The Difference is Important to Your Paycheck

Businesses across numerous industries use independent contractors to fill crucial roles in their workforce.  Construction, trucking, nursing, and IT are just a few of the industry sectors that commonly hire independent contractors.

Companies chose the independent contractor relationship in large part to avoid the costs associated with hiring employees.  Businesses do not have to provide overtime pay, unemployment insurance, worker’s compensation, and other benefits that must be provided to their employees.  Those costs are shifted to the contractor.

While it is true that some independent contractors do exist – operating their own businesses, performing consulting services, and performing services for more than one employer at a time – many who work as independent contractors are misclassified.  

The United States Department of Labor (“DOL”) recently announced a new initiative to address misclassification issues.  The DOL enforces federal wage and hour law (the FLSA) and the Family Medical Leave Act (“FMLA”).   The DOL has responded by not only education and outreach, but by strategic enforcement throughout various industries. 

This will be done by determining if workers are economically dependent upon the employer, making them employees, or in fact, doing business for themselves, making them independent contractors. According to the DOL, the determination as to whether a worker is an employee or independent contractor is properly analyzed under a multi-factor “economic realities” test.

The test has typically been described as containing the following factors, although some courts state the test differently:

  1. The extent to which the work performed is an integral part of the employer’s business;
  2. The worker’s opportunity for profit or loss depending on his or her managerial skill;
  3. The extent of the relative investments of the employer and the worker;
  4. Whether the work performed requires special skills and initiative;
  5. The permanency of the relationship; and
  6. The degree of control exercised or retained by the employer.

These factors are to be considered as part of a balancing test, with no single factor assigned disproportionate weight and no single factor to be considered determinative of the outcome.  The DOL has advised that when enforcing the FLSA and FMLA, they will not consider the presence of a formal employment agreement in evaluating whether a worker is an independent contractor.

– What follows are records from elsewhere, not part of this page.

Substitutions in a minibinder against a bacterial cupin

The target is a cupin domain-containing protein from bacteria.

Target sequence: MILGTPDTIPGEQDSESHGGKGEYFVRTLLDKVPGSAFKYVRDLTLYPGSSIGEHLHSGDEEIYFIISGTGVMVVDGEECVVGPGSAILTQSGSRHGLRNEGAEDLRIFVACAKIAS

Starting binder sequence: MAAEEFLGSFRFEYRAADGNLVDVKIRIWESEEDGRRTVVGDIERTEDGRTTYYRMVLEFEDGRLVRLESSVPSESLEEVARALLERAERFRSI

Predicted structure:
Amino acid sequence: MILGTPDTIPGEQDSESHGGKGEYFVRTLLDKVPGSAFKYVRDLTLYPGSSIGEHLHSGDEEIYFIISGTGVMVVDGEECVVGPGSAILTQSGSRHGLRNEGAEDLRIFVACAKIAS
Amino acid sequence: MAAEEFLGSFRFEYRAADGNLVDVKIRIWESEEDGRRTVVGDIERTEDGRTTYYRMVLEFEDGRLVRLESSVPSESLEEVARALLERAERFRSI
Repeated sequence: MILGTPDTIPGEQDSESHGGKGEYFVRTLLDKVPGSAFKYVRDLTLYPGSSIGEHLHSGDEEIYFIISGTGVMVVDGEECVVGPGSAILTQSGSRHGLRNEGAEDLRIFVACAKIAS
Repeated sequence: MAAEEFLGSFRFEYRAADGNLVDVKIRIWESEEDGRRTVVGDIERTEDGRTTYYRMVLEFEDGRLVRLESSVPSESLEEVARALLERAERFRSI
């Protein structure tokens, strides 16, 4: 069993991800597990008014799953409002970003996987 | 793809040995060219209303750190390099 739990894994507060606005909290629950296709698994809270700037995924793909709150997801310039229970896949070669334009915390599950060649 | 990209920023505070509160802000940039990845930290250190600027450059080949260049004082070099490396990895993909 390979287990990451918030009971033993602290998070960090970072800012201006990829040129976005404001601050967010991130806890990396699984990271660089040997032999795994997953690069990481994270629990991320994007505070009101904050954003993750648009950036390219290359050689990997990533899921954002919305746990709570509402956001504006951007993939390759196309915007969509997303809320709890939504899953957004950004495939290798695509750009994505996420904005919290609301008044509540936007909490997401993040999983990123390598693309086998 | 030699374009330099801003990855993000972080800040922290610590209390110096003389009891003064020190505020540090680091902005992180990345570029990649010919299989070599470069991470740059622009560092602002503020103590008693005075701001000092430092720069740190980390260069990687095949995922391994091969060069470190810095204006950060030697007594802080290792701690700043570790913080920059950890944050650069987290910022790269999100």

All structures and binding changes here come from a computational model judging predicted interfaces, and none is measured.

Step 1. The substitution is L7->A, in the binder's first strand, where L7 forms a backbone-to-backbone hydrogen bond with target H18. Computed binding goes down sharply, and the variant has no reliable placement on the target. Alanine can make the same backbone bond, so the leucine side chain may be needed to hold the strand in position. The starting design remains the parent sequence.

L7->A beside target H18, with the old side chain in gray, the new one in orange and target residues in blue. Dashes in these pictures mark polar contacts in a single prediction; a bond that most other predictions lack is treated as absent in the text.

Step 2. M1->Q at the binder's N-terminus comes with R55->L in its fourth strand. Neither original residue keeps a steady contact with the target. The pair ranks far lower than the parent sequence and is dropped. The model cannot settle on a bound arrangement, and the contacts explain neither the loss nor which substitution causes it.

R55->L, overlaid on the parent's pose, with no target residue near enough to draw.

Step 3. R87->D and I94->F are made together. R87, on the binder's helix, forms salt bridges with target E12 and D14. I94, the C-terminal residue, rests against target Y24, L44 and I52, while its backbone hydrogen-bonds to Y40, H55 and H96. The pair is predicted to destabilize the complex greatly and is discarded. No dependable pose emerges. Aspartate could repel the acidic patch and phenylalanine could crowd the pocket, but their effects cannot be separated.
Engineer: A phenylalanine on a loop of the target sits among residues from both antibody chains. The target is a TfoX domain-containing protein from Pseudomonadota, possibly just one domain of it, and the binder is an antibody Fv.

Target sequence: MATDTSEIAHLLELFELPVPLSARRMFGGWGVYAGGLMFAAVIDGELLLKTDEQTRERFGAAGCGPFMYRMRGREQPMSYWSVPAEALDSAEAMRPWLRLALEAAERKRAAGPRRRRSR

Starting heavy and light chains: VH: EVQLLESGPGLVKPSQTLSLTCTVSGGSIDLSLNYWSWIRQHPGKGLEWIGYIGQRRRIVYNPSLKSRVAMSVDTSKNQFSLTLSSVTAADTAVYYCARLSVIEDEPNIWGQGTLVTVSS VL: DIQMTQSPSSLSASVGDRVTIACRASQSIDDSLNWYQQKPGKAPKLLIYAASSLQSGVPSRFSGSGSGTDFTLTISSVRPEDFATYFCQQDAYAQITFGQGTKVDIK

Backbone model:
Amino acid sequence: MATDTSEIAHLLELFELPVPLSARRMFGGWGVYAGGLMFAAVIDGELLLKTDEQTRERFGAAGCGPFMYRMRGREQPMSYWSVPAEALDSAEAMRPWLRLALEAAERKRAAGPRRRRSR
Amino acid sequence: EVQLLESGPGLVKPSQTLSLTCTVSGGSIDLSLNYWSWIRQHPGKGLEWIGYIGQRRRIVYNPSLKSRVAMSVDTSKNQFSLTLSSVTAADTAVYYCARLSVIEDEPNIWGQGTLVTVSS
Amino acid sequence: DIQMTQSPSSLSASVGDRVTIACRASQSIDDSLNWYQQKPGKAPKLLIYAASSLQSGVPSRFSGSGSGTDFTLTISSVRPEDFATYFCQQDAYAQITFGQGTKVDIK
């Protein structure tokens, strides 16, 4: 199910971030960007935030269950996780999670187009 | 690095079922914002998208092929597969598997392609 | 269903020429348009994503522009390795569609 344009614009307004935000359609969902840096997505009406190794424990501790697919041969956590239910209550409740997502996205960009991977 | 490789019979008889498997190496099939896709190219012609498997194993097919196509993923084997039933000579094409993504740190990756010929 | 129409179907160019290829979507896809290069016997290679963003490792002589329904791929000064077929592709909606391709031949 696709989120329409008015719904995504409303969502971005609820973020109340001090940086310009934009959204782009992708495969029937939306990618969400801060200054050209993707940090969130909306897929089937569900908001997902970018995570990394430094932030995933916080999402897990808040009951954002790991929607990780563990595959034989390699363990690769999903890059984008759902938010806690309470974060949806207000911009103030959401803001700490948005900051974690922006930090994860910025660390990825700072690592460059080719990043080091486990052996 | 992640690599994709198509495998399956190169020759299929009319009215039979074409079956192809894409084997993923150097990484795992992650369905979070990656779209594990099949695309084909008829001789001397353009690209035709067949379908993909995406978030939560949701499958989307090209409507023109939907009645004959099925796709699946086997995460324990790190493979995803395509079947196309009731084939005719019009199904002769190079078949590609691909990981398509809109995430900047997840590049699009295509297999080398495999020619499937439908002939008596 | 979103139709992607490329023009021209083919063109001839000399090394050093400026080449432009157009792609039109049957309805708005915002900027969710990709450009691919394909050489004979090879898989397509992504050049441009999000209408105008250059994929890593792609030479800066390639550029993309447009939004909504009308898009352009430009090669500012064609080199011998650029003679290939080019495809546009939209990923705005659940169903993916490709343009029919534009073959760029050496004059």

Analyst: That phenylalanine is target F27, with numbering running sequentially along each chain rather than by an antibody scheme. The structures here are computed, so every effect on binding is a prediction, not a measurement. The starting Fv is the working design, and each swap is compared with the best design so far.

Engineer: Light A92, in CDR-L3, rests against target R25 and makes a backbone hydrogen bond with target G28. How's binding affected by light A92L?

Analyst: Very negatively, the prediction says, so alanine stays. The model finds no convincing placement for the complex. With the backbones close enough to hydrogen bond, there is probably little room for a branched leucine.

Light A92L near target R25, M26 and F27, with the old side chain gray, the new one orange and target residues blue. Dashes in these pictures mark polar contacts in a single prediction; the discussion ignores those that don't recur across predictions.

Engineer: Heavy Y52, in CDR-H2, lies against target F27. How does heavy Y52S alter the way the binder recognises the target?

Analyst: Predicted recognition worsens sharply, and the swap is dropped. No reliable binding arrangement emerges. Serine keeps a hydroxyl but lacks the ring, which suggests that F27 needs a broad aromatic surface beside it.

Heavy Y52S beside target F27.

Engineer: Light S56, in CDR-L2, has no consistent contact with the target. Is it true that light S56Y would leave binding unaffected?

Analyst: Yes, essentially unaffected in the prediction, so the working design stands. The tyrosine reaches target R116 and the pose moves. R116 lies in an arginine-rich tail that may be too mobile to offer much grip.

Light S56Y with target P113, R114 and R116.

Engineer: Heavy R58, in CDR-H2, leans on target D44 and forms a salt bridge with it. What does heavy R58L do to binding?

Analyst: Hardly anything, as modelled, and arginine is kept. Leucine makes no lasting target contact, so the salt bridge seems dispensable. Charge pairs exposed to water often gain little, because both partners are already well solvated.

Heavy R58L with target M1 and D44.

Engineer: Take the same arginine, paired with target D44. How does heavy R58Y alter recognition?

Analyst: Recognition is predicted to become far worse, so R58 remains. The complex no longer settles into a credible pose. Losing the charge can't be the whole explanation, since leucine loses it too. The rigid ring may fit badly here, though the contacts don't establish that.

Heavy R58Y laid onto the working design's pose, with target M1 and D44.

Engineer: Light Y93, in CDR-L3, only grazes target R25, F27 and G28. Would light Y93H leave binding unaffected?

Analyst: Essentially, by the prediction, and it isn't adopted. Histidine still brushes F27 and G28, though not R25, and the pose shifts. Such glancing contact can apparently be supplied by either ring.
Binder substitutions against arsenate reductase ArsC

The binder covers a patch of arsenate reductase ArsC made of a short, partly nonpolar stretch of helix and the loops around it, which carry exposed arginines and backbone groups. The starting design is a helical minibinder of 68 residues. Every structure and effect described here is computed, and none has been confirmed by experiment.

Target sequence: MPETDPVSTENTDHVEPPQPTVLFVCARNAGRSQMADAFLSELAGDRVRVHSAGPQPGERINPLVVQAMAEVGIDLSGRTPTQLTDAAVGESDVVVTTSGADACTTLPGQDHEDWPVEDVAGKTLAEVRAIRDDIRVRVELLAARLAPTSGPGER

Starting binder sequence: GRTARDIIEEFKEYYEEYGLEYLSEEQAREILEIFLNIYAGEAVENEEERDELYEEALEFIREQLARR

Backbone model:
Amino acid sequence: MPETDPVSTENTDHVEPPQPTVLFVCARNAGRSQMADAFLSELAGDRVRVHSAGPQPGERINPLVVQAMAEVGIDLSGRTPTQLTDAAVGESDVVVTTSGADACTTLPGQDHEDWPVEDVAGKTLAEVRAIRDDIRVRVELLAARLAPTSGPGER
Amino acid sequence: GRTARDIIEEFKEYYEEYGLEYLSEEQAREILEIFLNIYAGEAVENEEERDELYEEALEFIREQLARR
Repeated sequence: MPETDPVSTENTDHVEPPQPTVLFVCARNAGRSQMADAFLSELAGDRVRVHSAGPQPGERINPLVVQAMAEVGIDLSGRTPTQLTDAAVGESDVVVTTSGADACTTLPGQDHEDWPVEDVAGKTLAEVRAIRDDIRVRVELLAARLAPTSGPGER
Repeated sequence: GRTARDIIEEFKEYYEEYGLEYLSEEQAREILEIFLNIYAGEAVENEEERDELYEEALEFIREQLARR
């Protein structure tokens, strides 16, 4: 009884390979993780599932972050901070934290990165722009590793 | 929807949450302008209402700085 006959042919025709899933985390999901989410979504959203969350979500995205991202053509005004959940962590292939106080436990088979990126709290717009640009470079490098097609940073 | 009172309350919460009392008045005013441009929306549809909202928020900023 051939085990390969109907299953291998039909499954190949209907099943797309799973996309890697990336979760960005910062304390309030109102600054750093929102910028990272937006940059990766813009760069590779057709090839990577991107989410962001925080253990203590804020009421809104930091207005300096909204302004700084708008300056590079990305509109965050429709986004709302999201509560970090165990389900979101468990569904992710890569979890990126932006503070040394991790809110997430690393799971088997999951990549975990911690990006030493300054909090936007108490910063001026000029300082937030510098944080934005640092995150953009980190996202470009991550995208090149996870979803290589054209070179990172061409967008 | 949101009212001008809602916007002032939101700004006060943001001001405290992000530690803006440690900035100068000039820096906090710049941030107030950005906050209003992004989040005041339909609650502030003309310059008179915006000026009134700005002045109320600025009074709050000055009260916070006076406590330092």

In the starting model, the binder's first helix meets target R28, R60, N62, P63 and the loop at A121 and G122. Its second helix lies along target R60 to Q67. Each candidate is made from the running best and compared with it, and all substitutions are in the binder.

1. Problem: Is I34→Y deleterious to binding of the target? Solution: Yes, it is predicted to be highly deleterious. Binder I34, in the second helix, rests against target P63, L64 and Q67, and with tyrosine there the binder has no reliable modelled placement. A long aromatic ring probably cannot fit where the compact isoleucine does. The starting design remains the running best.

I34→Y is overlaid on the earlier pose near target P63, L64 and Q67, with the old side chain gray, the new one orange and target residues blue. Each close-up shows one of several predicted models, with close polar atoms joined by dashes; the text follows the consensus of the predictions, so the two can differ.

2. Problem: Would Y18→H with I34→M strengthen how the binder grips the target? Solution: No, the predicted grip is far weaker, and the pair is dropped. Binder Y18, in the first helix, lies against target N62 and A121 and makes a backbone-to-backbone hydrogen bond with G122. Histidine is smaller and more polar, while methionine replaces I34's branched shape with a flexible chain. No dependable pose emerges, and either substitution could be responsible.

So what does all this mean to you?  If you work as an independent contractor, but your efforts are devoted to just one employer, you should take a closer look at the relationship.  If you are misclassified, you may be losing out on overtime pay and other important benefits.  For example, if you suffer a work-related injury and have not obtained workers compensation insurance, you could be stuck with medical bills and no paycheck.  If the company undergoes a reduction in workforce, you are likely to be the first to be let go, but the company will fight any effort to claim unemployment benefits.   If you become ill and need a leave of absence, you won’t be entitled to family medical leave.

The differences between an independent contractor and an employee are important and you should not just accept the contractor label without doing some investigation on your own.